Mi amigo, en efecto, se había vuelto loco, el pobre. Durante siete meses iba a verlo todos los días al hospicio donde lo habíamos ingresado pero no recobró la luz de la razón. En su delirio se le escapaban palabras extrañas y, como todos los locos, tenía una idea fija. Se creía continuamente perseguido por un espectro. Un día, vinieron a buscarme a toda prisa y me dijeron que estaba muy mal. Lo encontré en la agonía. Durante dos horas, permaneció en una gran calma pero después, de repente, trató de vestirse estando en la cama, a pesar de nuestros esfuerzos, y gritaba mientras agitaba los brazos, preso de un horripilante terror:
—¡Cógela, cógela, que me estrangula! ¡Socorro, socorro! Dio dos vueltas a la habitación gritando y después cayó muerto, boca abajo.
Como era huérfano, me encargué de conducir su cuerpo hasta el pequeño pueblo de P
, en Normandía, donde sus padres estaban enterrados. Él era natural de este mismo pueblo, del que acababa de salir la noche en la que bebimos ponche en casa de Louis R
cuando nos presentó a su mano disecada. Su cuerpo fue encerrado en un ataúd de plomo y, cuatro días después, me paseaba con tristeza, junto al viejo cura que le había dado sus primeras lecciones, por el pequeño cementerio donde estaban cavando su tumba.

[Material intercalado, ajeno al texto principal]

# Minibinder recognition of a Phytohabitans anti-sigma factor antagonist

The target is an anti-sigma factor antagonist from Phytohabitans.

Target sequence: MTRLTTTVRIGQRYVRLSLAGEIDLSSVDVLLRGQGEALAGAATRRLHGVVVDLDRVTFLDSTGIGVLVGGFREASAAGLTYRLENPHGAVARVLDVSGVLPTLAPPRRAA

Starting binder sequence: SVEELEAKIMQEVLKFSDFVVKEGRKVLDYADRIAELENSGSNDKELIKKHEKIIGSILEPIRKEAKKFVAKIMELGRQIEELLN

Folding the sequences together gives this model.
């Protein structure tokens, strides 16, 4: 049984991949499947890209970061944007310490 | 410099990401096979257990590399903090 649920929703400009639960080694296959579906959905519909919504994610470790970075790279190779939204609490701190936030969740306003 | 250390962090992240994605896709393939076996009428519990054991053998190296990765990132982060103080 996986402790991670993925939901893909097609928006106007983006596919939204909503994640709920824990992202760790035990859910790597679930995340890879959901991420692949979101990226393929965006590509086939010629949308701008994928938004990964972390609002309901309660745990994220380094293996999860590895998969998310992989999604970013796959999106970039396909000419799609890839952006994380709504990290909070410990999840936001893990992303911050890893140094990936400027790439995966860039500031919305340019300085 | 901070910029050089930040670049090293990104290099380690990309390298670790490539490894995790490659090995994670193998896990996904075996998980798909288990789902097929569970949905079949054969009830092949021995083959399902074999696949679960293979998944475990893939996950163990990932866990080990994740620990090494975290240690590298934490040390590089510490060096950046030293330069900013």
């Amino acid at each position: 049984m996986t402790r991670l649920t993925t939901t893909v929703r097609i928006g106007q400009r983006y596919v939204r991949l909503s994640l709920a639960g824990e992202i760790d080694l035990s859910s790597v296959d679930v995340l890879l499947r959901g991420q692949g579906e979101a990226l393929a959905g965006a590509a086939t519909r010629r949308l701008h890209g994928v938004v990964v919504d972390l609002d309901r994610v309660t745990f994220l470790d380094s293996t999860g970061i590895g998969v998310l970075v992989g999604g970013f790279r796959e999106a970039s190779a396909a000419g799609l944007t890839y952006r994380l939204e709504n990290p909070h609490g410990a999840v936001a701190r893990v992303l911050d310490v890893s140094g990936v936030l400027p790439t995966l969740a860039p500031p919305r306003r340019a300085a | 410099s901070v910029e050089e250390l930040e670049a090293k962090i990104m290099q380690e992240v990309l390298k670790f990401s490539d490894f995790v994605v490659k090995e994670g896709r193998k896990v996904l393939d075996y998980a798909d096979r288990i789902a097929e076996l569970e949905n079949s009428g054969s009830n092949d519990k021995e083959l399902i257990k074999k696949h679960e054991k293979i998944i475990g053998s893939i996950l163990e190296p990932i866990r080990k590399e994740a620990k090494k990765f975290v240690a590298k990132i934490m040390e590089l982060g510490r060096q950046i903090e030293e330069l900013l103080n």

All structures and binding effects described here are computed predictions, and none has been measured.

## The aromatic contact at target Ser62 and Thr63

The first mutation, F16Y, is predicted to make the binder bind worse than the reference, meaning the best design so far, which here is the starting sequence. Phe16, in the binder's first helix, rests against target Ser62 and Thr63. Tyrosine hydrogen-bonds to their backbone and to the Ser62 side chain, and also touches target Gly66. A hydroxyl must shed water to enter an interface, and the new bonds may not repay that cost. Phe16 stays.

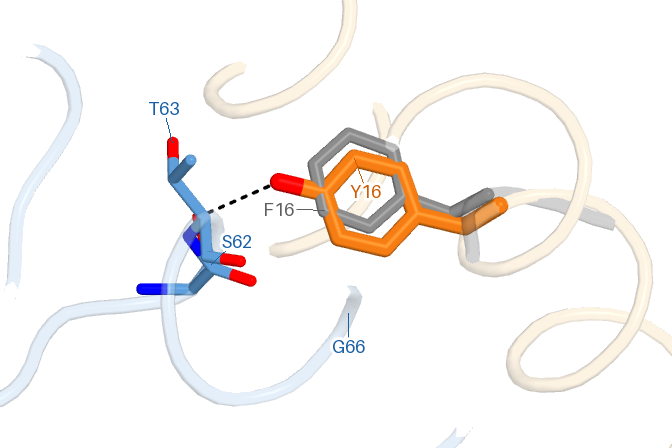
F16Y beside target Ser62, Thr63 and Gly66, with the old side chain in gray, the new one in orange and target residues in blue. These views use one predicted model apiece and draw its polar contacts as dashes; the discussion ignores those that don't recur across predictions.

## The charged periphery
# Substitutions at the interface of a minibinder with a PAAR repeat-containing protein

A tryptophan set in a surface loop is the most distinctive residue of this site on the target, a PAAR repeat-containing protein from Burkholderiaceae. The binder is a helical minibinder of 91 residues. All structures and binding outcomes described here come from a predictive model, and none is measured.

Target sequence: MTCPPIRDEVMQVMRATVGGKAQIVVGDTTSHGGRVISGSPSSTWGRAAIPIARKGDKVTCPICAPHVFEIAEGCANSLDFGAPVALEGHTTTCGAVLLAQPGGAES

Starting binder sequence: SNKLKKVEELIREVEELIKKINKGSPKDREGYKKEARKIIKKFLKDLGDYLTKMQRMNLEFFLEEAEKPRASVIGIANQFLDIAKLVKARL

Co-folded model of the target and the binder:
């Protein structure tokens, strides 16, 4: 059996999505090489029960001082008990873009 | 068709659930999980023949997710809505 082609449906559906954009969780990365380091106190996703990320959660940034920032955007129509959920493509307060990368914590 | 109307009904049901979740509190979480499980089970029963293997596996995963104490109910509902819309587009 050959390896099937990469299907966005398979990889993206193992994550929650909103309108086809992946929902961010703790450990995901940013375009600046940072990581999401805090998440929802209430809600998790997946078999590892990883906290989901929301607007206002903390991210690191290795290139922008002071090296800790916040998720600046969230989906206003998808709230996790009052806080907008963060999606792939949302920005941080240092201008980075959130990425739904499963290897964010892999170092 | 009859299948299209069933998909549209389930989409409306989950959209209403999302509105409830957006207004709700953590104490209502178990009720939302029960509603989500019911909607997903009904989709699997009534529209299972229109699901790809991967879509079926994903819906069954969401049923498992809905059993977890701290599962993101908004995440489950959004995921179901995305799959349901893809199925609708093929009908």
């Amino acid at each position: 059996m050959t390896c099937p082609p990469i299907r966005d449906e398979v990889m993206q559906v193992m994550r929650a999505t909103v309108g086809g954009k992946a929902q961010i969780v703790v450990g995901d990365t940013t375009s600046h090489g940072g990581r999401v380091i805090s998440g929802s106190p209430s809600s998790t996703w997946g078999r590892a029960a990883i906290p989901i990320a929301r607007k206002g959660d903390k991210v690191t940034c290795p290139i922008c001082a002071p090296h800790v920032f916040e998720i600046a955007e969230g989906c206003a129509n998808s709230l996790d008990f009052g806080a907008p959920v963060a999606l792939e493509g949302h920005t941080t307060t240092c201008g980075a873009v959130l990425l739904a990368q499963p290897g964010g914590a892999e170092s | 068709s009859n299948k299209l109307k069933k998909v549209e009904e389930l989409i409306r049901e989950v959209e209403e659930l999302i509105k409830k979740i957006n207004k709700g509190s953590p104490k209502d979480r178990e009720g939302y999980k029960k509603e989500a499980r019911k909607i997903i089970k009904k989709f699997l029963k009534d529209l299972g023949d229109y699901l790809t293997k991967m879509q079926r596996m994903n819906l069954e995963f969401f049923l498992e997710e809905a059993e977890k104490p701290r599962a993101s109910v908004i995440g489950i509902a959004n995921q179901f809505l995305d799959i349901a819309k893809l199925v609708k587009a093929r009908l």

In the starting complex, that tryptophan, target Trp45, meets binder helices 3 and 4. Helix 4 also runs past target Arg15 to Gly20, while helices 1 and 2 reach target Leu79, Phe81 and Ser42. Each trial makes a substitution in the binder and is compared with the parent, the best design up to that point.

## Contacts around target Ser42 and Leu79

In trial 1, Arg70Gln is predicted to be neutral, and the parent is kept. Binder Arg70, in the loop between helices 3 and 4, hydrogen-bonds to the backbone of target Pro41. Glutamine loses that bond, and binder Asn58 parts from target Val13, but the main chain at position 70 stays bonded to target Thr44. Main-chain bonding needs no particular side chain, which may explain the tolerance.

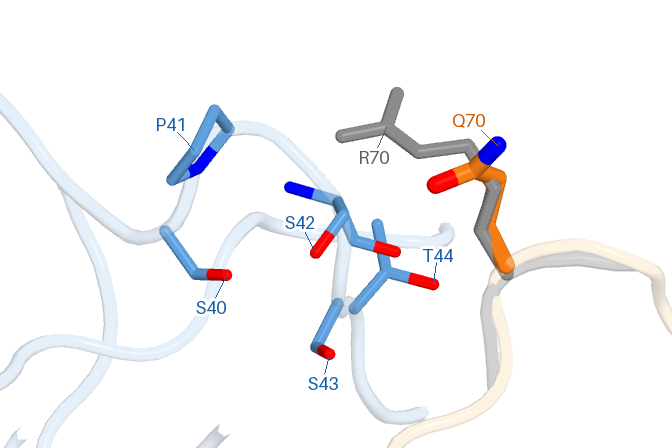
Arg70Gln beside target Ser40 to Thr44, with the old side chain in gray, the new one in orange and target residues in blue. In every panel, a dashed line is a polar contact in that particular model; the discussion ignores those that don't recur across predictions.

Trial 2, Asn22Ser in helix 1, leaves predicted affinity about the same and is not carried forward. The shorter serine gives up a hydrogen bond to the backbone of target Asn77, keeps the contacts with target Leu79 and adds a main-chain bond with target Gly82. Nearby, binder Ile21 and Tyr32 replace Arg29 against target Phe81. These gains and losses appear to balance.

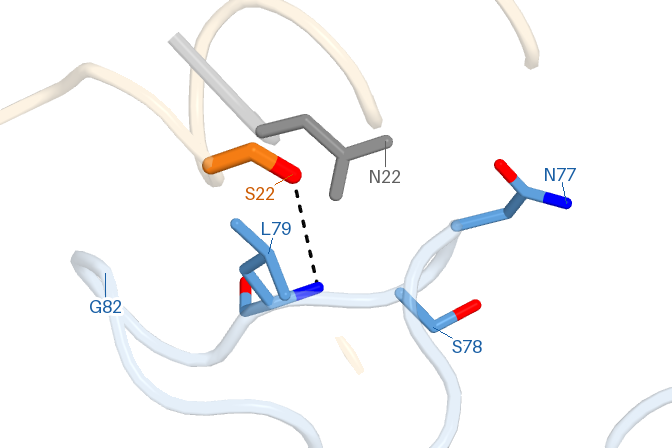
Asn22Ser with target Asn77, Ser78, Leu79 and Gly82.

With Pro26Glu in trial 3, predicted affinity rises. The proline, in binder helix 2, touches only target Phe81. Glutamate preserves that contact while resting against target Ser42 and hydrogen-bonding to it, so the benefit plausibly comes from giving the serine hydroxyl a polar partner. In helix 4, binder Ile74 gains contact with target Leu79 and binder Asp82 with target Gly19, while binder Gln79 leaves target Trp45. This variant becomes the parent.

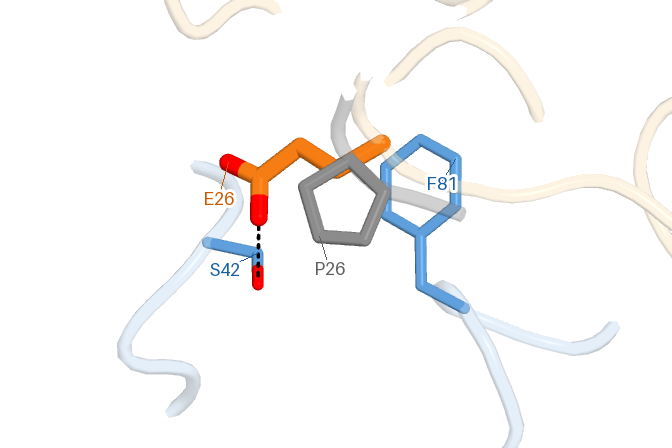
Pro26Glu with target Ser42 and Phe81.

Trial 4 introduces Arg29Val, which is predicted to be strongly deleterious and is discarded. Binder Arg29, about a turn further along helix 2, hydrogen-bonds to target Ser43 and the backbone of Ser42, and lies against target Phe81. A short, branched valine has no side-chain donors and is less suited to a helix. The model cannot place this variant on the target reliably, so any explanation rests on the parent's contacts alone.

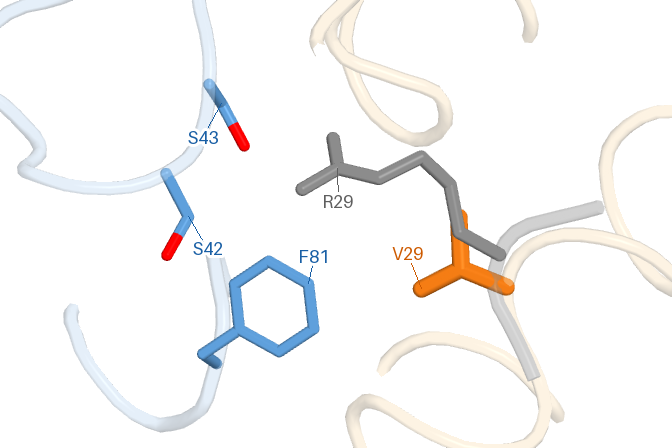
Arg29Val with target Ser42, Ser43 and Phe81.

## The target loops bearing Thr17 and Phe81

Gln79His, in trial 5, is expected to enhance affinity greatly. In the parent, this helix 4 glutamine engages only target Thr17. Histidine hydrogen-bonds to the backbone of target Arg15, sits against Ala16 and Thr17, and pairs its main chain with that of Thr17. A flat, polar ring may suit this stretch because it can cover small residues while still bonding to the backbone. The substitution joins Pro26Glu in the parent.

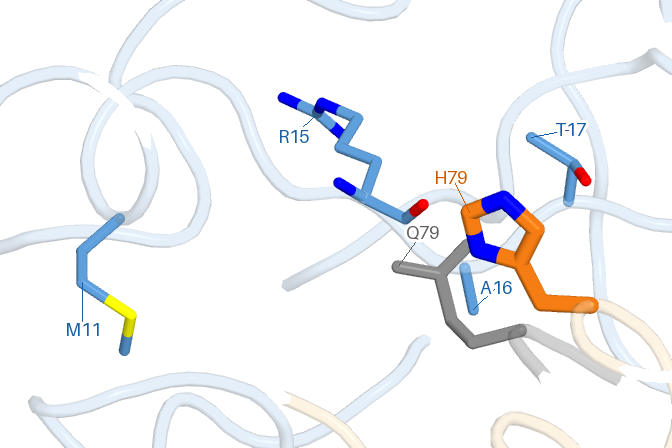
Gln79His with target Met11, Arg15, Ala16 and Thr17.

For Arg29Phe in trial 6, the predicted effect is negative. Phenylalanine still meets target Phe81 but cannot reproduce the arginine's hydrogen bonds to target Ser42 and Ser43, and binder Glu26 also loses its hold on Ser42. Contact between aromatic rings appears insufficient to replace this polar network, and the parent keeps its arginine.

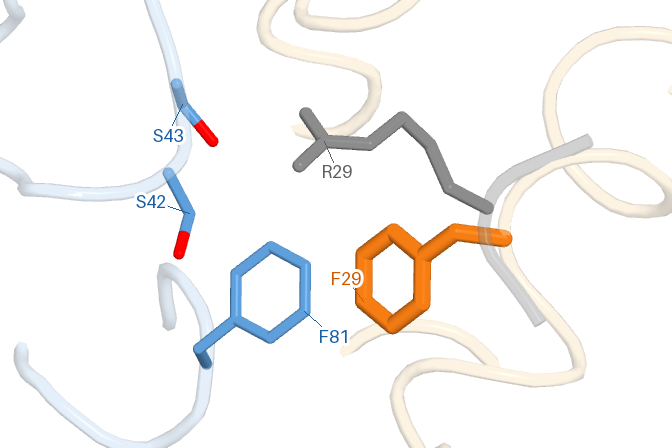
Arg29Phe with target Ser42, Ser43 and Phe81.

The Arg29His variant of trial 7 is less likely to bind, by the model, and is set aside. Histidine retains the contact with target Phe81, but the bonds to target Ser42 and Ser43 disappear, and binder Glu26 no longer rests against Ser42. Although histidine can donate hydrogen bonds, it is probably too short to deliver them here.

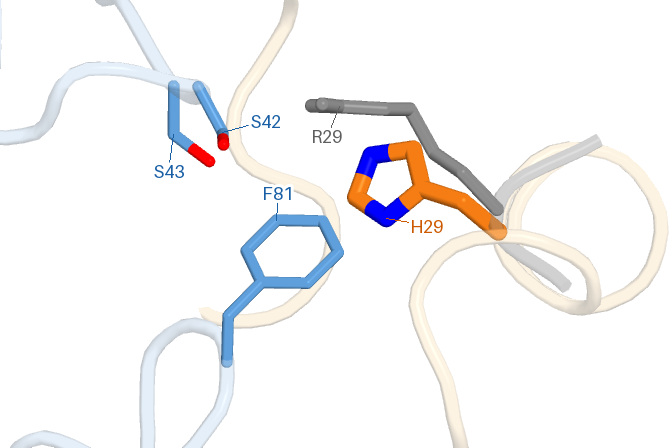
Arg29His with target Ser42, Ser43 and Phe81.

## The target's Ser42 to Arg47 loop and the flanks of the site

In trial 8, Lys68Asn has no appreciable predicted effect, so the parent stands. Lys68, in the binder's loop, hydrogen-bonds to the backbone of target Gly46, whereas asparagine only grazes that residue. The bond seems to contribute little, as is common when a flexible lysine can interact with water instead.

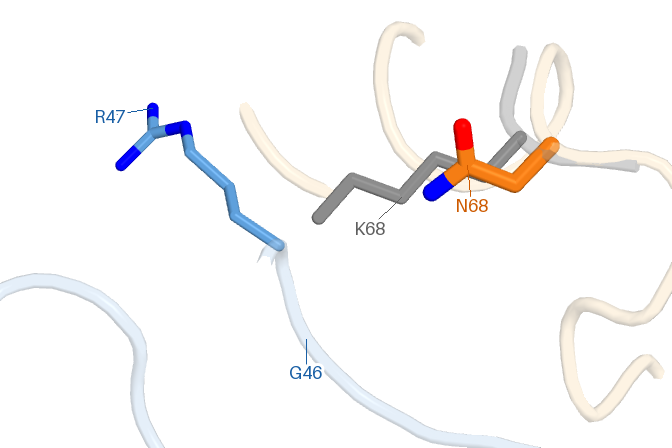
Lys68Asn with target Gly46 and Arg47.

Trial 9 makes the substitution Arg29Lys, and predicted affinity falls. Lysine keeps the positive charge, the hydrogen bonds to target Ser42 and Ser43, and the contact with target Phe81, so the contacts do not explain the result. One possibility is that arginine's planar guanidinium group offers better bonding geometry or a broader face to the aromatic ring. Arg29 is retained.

Hacía un tiempo magnífico, el cielo estaba completamente azul y la luz resplandecía. Los pájaros cantaban en las zarzas de los taludes donde, a veces, cuando éramos niños, veníamos los dos a comer moras. Me parecía aún verlo escabullirse a lo largo del seto para meterse después a través un pequeño agujero que yo conocía bien, ahí abajo, al final de la zona donde se entierra a los pobres. Después volvíamos a casa, con las mejillas y los labios negros del jugo de la fruta que habíamos comido. Me quedé mirando a las zarzas, cubiertas de moras. Con un gesto automático, cogí una y me la llevé a la boca. El cura había abierto su breviario y mascullaba en voz baja sus oremus y se oía desde el final de la alameda el sonido de la laya de los enterradores que cavaban la tumba. De repente nos llamaron, el cura cerró si libro y nos fuimos a ver lo que querían. Habían encontrado un ataúd. Con un golpe del pico hicieron saltar la tapa y vimos un esqueleto desmesuradamente largo, boca arriba que, con los ojos huecos, parecía mirarnos desafiante. Experimenté un malestar, no sabía por qué, pero tenía miedo.
—Vaya, gritó uno de los hombres. Mirad esto, el granuja tiene una mano cortada. Aquí está. Y tomó una mano grande que se encontraba al lado del cuerpo y nos la puso delante.
—¿Has visto?, se rió el otro. Hasta podría decirse que te mira y va a saltar a tu cuello para que se la devuelvas.
—Vamos, amigos míos, dijo el cura. Dejad a los muertos en paz y volved a cerrar ese ataúd, cavaremos otro para la tumba de este pobre señor, para Pierre.
Al día siguiente cuando todo hubo terminado, emprendí el camino de vuelta a París no sin antes haber dejado cincuenta francos al viejo cura para que dijera unas misas por el descanso del alma de aquel cuya sepultura habíamos profanado.